Strategy lesson · Advanced · bullish
Covered Strangle Explained
Long stock + short OTM call + short OTM put — income-focused, bullish-leaning, with elevated downside versus a plain covered call.
How a Covered Strangle is built
Own 100 shares, sell OTM call, sell OTM put.
This strategy typically includes a stock leg (buy 100 shares in the default template).
- Leg 1: sell call · strike template 110 · premium ~1.8 · 1 contract(s)
- Leg 2: sell put · strike template 90 · premium ~1.8 · 1 contract(s)
Risk & reward snapshot
| Market bias | bullish |
|---|---|
| Max profit | Capped by short call; includes premiums and modest stock upside to call strike. |
| Max loss | Stock decline plus potential put assignment (effectively more share risk). |
| Breakeven | Lowered by premiums but still substantial on selloffs. |
Figures are conceptual for the classic structure.
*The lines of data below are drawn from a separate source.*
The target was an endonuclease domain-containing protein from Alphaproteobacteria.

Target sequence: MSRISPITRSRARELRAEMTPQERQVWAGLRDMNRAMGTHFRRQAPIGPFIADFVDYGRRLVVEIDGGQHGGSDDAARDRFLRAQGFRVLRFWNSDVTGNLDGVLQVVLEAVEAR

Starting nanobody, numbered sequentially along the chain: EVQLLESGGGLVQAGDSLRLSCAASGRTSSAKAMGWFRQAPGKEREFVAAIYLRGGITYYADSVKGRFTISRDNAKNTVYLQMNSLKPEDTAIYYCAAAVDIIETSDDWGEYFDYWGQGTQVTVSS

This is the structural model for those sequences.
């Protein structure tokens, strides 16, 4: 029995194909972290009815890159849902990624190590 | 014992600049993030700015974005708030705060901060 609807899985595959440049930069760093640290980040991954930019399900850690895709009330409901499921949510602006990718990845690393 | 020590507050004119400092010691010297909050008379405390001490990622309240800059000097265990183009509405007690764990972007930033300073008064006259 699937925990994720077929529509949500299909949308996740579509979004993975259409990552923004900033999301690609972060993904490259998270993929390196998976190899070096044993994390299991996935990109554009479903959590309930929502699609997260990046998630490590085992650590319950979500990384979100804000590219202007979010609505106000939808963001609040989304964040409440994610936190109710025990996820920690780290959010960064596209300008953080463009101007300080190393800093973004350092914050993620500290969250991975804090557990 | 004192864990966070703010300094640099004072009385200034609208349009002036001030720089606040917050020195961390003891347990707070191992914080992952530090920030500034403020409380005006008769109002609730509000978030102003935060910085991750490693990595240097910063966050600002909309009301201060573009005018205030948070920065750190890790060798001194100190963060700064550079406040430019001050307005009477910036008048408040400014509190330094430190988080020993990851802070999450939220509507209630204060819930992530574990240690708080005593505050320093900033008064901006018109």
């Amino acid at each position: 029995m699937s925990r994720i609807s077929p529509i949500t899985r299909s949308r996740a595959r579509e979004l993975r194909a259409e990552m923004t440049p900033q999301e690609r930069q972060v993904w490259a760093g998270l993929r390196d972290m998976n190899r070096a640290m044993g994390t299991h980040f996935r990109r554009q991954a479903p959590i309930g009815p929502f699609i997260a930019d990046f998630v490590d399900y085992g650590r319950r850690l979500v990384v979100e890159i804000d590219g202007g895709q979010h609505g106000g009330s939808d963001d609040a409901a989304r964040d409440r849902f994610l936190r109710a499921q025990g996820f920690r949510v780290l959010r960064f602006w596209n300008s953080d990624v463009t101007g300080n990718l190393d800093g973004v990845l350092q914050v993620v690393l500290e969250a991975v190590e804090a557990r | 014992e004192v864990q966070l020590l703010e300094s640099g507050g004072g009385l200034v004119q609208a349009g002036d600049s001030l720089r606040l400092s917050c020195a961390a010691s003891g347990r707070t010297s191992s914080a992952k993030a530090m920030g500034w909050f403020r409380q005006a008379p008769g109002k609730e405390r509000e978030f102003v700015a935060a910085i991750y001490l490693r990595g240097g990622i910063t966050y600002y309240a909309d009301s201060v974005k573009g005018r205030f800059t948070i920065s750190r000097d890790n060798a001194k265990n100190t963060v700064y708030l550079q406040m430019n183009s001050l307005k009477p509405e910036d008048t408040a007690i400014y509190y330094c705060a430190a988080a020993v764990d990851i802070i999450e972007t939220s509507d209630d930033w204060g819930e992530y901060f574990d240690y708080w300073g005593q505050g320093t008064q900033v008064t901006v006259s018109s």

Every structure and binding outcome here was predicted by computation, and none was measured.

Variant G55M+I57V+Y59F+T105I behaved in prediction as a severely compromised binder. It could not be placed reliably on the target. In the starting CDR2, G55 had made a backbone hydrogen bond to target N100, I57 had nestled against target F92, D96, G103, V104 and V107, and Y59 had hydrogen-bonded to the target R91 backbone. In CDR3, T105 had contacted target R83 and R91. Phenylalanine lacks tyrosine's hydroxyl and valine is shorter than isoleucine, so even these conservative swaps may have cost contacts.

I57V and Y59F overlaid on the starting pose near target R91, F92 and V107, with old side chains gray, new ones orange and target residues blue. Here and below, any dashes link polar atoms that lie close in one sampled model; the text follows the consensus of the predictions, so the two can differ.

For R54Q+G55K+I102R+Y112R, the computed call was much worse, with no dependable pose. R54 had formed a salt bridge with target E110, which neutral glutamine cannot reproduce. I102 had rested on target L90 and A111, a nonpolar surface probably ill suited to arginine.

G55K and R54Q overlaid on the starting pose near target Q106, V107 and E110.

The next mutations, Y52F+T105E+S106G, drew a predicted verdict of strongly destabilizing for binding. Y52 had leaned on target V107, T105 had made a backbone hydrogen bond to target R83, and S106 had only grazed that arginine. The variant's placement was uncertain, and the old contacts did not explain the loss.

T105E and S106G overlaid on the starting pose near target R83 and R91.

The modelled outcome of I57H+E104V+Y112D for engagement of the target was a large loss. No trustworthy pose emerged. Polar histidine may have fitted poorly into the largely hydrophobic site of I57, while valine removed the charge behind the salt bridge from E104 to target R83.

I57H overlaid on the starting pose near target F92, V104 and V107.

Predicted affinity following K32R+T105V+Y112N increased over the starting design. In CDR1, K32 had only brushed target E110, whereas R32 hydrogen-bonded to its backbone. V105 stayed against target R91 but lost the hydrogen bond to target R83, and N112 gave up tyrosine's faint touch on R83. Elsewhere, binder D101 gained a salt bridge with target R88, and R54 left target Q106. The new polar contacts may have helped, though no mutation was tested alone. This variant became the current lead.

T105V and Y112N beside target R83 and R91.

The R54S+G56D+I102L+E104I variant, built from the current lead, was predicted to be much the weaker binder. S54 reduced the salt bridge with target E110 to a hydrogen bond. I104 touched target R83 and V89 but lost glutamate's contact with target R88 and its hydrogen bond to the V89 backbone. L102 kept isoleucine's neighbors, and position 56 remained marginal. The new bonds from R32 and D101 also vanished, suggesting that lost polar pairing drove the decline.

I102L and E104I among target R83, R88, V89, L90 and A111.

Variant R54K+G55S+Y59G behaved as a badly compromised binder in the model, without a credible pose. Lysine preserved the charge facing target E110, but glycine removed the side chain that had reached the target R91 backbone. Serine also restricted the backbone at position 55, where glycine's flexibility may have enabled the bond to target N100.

Your actual premiums, strikes, and fees change the numbers — confirm on the calculator.
When traders use it
- Bullish income stance and willingness to accumulate more shares via short put.
Key risks
- Double downside: long stock + short put can mean 200-share economic exposure if assigned.
Practical tips
- Only use on underlyings you want to own more of; size carefully.
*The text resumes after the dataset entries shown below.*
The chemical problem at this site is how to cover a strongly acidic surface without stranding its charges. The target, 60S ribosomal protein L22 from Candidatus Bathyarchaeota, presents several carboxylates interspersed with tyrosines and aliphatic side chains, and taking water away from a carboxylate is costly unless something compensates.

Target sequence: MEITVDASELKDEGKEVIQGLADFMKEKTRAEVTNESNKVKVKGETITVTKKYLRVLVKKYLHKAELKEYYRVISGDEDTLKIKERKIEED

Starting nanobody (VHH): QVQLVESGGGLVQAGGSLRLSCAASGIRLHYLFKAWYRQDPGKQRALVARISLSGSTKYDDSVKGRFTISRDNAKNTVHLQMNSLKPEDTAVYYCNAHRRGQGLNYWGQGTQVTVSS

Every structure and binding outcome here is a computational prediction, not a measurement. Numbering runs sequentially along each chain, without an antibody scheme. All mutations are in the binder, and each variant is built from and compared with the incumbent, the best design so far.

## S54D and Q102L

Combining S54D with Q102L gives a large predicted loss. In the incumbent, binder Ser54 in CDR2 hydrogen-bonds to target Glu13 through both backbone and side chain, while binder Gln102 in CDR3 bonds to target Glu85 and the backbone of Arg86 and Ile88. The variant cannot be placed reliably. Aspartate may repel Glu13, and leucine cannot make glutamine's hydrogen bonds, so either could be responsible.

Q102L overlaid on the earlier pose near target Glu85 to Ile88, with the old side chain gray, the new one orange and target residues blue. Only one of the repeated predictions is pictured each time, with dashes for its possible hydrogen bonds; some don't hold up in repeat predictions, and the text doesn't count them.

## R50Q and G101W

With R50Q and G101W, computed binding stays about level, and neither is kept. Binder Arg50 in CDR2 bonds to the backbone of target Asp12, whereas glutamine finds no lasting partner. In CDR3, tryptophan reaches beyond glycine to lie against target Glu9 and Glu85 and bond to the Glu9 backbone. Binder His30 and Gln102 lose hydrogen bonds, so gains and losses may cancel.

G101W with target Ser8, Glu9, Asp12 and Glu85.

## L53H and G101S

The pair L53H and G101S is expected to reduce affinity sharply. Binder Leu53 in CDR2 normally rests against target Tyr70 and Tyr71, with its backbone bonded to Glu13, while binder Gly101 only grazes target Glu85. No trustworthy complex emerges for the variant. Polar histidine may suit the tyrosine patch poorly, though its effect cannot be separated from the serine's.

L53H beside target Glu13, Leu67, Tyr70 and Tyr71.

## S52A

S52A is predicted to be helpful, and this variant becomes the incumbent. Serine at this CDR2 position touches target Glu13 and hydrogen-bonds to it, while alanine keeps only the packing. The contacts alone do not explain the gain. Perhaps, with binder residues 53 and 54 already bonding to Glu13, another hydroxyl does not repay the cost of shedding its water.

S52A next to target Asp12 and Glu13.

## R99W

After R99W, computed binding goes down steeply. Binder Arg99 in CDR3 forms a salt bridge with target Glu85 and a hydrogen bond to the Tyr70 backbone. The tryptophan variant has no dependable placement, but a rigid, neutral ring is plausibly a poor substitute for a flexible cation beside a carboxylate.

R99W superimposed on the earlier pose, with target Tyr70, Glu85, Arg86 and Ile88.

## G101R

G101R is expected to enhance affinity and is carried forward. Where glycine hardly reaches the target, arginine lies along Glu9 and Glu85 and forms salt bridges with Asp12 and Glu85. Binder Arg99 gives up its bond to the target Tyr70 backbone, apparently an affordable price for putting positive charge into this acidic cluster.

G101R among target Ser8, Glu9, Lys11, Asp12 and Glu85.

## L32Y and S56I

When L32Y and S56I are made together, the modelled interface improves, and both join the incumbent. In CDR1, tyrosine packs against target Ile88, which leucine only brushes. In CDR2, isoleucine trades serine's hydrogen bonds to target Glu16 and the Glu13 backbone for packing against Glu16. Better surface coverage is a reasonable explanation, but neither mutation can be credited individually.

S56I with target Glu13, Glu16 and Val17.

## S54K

Practice on the calculator
- Open the Covered Strangle calculator.
- Load a symbol and option chain; fill realistic mid premiums.
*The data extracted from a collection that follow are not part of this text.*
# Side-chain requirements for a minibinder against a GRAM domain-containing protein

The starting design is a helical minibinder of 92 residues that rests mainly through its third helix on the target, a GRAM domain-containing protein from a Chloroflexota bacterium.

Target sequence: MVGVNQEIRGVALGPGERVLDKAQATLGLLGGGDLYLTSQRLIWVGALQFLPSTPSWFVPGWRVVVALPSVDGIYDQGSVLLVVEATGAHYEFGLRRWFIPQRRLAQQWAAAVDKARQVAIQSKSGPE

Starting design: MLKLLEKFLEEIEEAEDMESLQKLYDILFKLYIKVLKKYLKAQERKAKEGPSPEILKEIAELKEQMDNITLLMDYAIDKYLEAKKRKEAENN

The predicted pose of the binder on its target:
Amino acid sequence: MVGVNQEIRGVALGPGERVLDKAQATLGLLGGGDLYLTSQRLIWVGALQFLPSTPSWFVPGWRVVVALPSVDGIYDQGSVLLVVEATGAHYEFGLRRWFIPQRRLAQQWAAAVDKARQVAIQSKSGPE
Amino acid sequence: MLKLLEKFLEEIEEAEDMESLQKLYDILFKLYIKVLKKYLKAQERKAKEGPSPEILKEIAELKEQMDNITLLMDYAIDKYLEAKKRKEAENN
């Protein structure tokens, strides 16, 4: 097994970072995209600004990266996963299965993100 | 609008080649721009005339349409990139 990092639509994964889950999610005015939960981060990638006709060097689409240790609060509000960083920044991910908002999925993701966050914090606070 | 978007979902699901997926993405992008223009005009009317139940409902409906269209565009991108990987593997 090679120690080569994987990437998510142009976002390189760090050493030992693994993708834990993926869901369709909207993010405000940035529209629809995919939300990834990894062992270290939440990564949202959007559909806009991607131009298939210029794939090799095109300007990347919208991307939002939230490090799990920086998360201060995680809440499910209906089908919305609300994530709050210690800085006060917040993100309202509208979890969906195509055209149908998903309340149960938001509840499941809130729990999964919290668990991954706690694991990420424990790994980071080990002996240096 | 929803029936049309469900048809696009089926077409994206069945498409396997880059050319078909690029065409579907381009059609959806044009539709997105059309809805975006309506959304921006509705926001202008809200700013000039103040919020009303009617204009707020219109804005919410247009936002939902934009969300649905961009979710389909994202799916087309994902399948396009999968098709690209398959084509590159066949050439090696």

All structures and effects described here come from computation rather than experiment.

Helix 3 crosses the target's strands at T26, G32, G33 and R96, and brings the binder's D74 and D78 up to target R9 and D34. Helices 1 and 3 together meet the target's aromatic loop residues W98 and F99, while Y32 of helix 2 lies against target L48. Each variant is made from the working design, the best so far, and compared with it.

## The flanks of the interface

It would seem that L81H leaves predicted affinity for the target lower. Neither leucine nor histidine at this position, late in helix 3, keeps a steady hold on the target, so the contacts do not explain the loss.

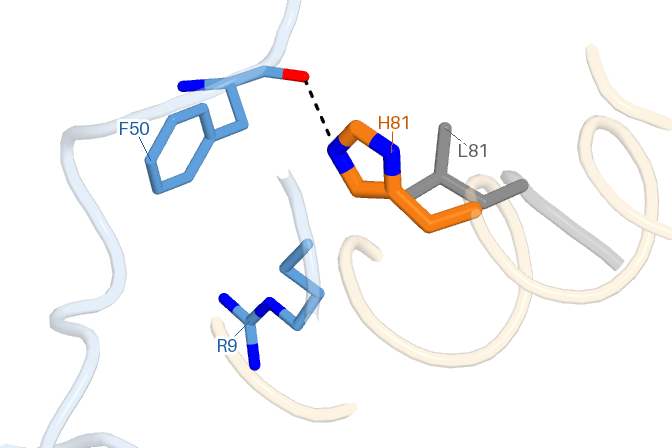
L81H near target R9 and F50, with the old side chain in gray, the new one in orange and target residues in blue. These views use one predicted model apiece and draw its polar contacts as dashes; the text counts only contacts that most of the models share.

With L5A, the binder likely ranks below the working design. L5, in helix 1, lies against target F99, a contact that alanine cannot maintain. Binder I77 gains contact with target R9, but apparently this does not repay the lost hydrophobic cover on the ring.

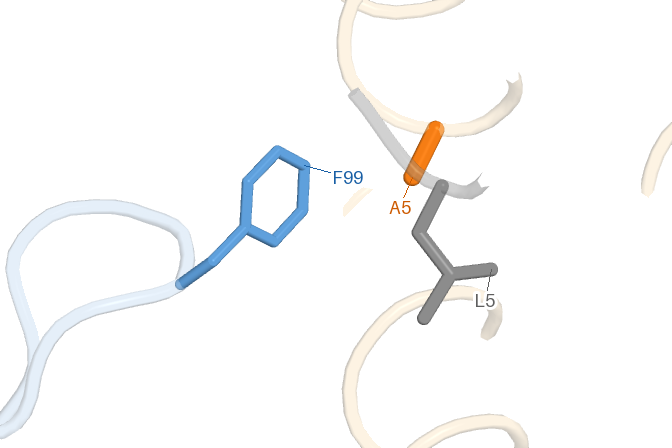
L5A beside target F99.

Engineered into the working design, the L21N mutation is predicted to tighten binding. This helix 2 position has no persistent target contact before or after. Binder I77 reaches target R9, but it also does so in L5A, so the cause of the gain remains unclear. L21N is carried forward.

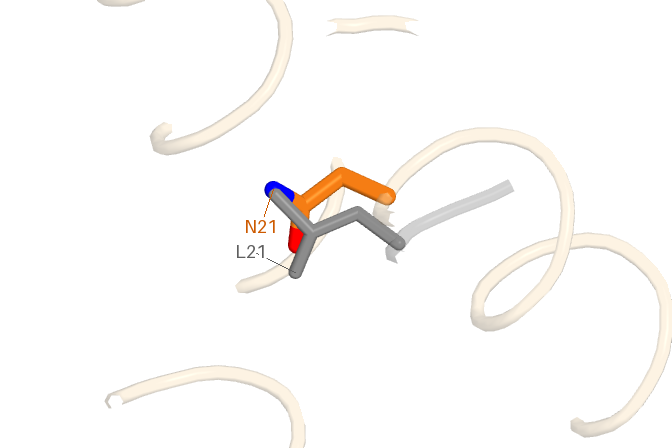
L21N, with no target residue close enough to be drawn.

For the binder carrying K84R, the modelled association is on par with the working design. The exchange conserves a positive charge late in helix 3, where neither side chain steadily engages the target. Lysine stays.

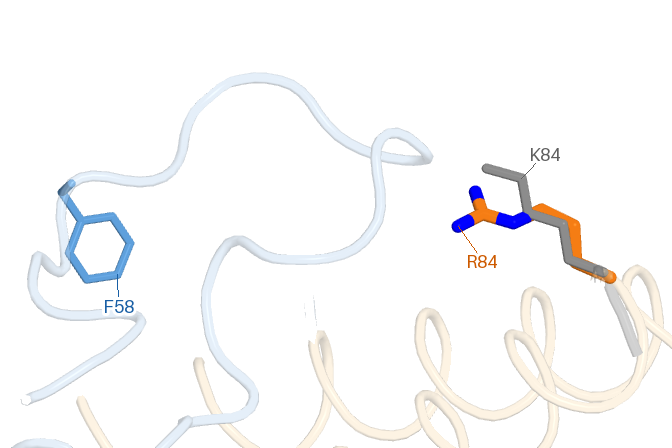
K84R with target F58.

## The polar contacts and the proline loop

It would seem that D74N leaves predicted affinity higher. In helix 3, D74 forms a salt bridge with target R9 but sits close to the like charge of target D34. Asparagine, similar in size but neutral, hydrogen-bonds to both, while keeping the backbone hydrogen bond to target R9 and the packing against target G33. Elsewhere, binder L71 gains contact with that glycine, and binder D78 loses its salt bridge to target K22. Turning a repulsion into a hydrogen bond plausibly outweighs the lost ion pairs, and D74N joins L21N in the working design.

- Review max profit, max loss, breakevens, and the date × price heatmap.
- Change strikes and DTE to see how risk shape shifts.
FAQ
What is a Covered Strangle?
Long stock + short OTM call + short OTM put — income-focused, bullish-leaning, with elevated downside versus a plain covered call.
What is the max loss on a Covered Strangle?
Stock decline plus potential put assignment (effectively more share risk).
When should I use a Covered Strangle?
Bullish income stance and willingness to accumulate more shares via short put.